Wie sieht die Ausbildung zum Fluglotsen aus?

Der Ausbildung vorangestellt ist ein mehrstufiges Auswahlverfahren, das mit einem schriftlichen Fragebogen zum Lebenslauf des Bewerbers beginnt. Wird diese Stufe erfolgreich absolviert, wird der Bewerber zu weiteren Tests nach Hamburg eingeladen. Diese behandeln unter anderem das räumliche Vorstellungsvermögen, die Konzentrationsfähigkeit oder den Umgang mit Zahlen. Ebenso erfolgen hier bereits erste Tests, die vereinfacht die Arbeit eines Fluglotsen simulieren, um so zum Beispiel die Fähigkeit zur Mehrfachbelastung des Bewerbers zu erkennen. Abschließend legt der bis dahin erfolgreiche Bewerber eine fliegerärztliche Untersuchung ab. Werden alle Tests bestanden, wird dem Bewerber ein Ausbildungsplatz garantiert. Hat der Bewerber das Auswahlverfahren jedoch nicht erfolgreich durchlaufen, ist eine erneute Bewerbung nicht zulässig.

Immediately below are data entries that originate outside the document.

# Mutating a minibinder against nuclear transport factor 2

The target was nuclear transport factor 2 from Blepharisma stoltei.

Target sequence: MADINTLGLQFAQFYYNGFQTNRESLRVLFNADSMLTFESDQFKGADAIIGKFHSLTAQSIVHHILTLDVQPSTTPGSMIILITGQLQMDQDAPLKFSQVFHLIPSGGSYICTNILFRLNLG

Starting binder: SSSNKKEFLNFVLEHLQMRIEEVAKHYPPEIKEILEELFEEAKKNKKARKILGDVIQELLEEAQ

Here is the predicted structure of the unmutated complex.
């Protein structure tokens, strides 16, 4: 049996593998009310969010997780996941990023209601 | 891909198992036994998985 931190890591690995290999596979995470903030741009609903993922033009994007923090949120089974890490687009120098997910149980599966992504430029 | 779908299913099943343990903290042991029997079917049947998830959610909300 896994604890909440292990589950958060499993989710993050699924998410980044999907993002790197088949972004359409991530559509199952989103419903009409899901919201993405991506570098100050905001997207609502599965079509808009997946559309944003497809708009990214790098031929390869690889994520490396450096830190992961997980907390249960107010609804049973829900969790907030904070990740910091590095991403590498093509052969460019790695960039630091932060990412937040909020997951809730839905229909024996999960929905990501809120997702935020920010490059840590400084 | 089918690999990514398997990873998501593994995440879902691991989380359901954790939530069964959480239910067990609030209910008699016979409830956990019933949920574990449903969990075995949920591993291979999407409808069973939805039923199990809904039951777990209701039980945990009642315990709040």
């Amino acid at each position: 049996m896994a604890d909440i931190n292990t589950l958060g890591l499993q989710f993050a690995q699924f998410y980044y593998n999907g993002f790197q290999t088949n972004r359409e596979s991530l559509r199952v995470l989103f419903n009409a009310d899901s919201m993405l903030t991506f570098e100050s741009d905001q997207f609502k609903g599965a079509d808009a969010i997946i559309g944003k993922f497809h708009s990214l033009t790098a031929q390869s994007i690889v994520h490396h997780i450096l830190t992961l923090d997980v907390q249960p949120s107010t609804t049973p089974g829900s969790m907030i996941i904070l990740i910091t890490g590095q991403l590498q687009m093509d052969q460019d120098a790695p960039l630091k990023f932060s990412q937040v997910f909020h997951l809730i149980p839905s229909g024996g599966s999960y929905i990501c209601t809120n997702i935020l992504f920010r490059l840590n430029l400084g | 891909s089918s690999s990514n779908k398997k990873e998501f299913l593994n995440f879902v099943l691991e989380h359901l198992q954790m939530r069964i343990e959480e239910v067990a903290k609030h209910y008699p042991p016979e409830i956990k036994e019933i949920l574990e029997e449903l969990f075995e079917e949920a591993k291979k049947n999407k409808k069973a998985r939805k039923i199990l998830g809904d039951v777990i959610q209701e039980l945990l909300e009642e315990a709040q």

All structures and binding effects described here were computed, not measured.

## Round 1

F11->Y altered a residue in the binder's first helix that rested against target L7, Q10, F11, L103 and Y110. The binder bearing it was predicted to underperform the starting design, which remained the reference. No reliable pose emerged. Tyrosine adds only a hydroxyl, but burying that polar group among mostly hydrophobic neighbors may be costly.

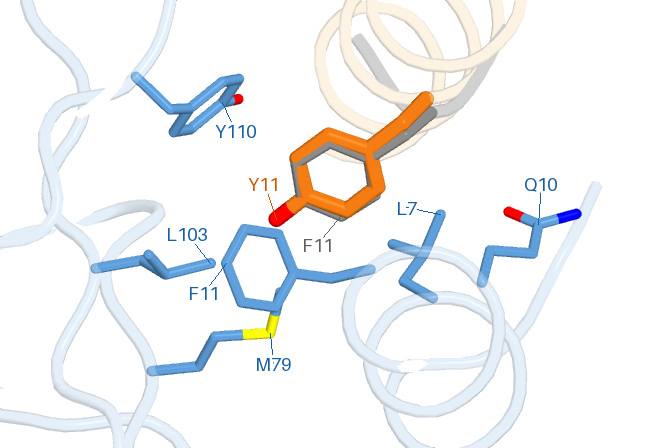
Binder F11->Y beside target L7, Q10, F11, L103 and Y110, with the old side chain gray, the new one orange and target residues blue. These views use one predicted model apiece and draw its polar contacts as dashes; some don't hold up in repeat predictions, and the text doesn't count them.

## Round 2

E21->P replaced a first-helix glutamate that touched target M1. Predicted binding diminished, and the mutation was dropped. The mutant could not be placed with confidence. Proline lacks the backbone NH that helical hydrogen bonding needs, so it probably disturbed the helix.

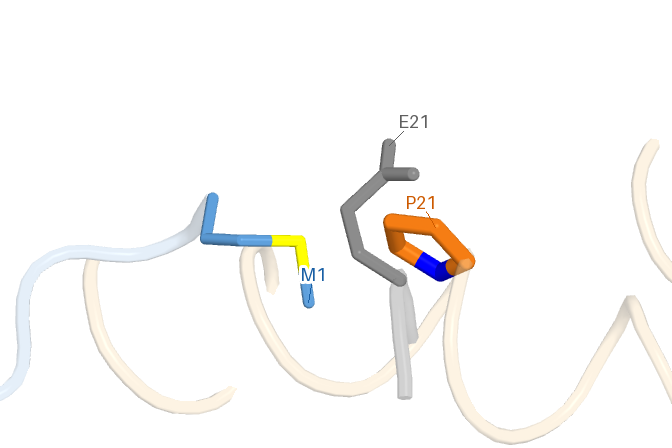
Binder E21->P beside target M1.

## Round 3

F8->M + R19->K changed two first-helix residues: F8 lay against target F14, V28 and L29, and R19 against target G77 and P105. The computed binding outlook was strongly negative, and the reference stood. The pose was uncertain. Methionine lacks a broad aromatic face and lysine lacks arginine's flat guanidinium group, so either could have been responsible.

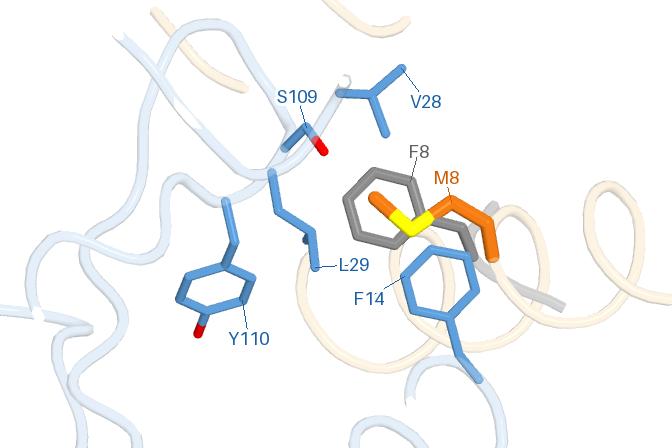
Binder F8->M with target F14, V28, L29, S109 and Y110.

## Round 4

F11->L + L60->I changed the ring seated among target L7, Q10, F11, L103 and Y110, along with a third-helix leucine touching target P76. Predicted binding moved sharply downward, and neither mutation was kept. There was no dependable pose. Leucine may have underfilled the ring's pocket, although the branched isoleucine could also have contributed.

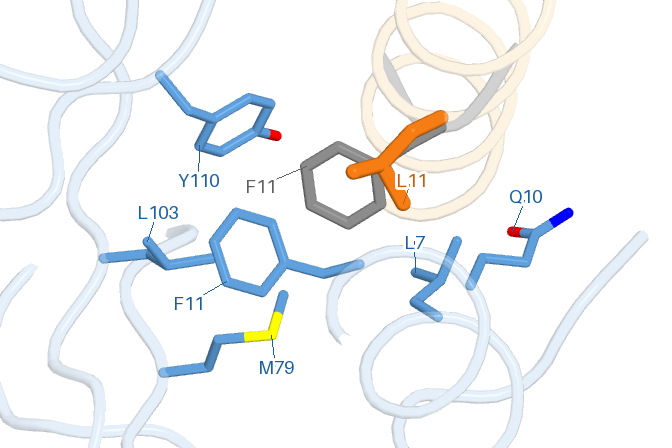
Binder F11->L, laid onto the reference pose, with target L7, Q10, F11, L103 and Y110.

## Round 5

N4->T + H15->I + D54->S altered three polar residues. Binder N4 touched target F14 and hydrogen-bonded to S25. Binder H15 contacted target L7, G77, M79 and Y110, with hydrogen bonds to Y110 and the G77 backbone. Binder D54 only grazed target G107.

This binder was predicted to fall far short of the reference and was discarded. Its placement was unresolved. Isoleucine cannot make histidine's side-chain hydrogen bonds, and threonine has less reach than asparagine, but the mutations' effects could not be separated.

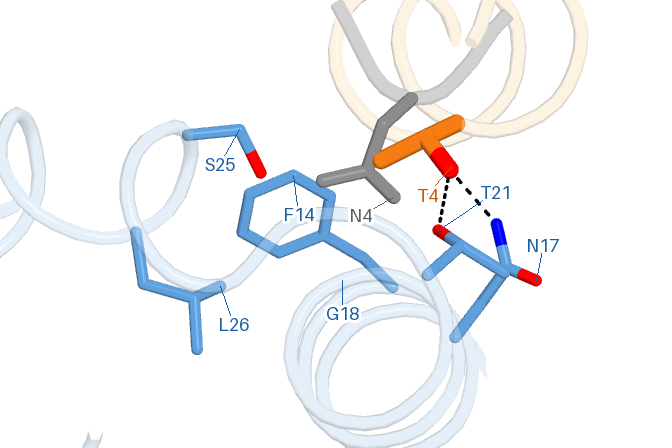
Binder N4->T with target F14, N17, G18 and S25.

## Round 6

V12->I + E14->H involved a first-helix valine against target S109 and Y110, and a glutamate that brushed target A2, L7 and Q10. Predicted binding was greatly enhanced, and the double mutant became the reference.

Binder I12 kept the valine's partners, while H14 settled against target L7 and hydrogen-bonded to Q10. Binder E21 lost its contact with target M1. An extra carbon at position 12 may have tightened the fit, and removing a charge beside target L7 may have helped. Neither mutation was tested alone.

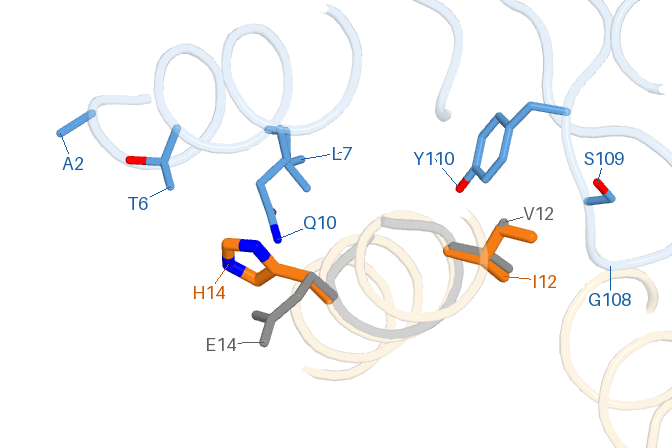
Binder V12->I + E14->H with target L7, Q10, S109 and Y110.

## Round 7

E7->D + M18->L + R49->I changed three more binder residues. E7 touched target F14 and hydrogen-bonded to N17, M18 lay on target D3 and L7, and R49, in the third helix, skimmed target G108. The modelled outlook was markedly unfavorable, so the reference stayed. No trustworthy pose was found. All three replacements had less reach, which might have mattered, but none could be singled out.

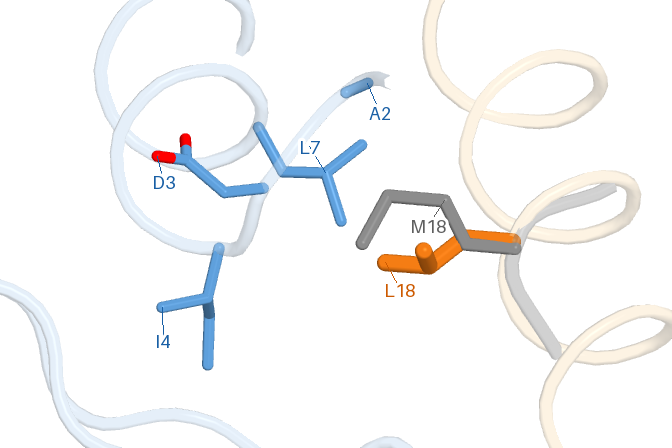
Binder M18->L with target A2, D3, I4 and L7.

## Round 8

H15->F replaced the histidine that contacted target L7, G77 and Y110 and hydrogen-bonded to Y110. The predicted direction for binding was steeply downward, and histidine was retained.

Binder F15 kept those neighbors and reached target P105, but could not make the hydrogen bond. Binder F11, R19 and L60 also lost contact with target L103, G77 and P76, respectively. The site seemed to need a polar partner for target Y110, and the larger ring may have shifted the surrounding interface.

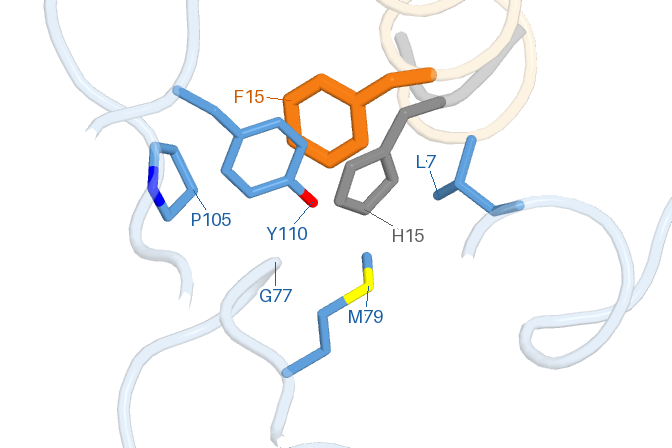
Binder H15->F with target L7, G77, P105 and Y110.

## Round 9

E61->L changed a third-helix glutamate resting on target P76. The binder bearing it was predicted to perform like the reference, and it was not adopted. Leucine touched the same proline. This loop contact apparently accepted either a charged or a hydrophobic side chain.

Der theoretische Teil der Ausbildung findet an der Flugsicherungsakademie in Langen bei Frankfurt am Main statt. Nach gut einem Jahr Theorie-Unterricht wechseln die angehenden Fluglotsen zum praktischen Teil ihrer Ausbildung an einen Tower der internationalen Flughäfen in Deutschland oder an eines der Kontrollzentren. Für eine Dauer von 1,5 Jahren erlernen die Auszubildenden dort die notwendigen Arbeitsschritte und Handgriffe unter der fachlichen Anleitung eines Ausbilders. Die Ausbildung schließt mit einer Prüfung zur Erlangung der Lizenz für das eigenverantwortliche Arbeiten ab.

Der Einstieg in die Ausbildung erfolgt zu mehreren Terminen über das Jahr verteilt.

Wer sind die Ansprechpartner?

Hauptansprechpartner ist die Deutsche Flugsicherung GmbH in Langen bei Frankfurt am Main.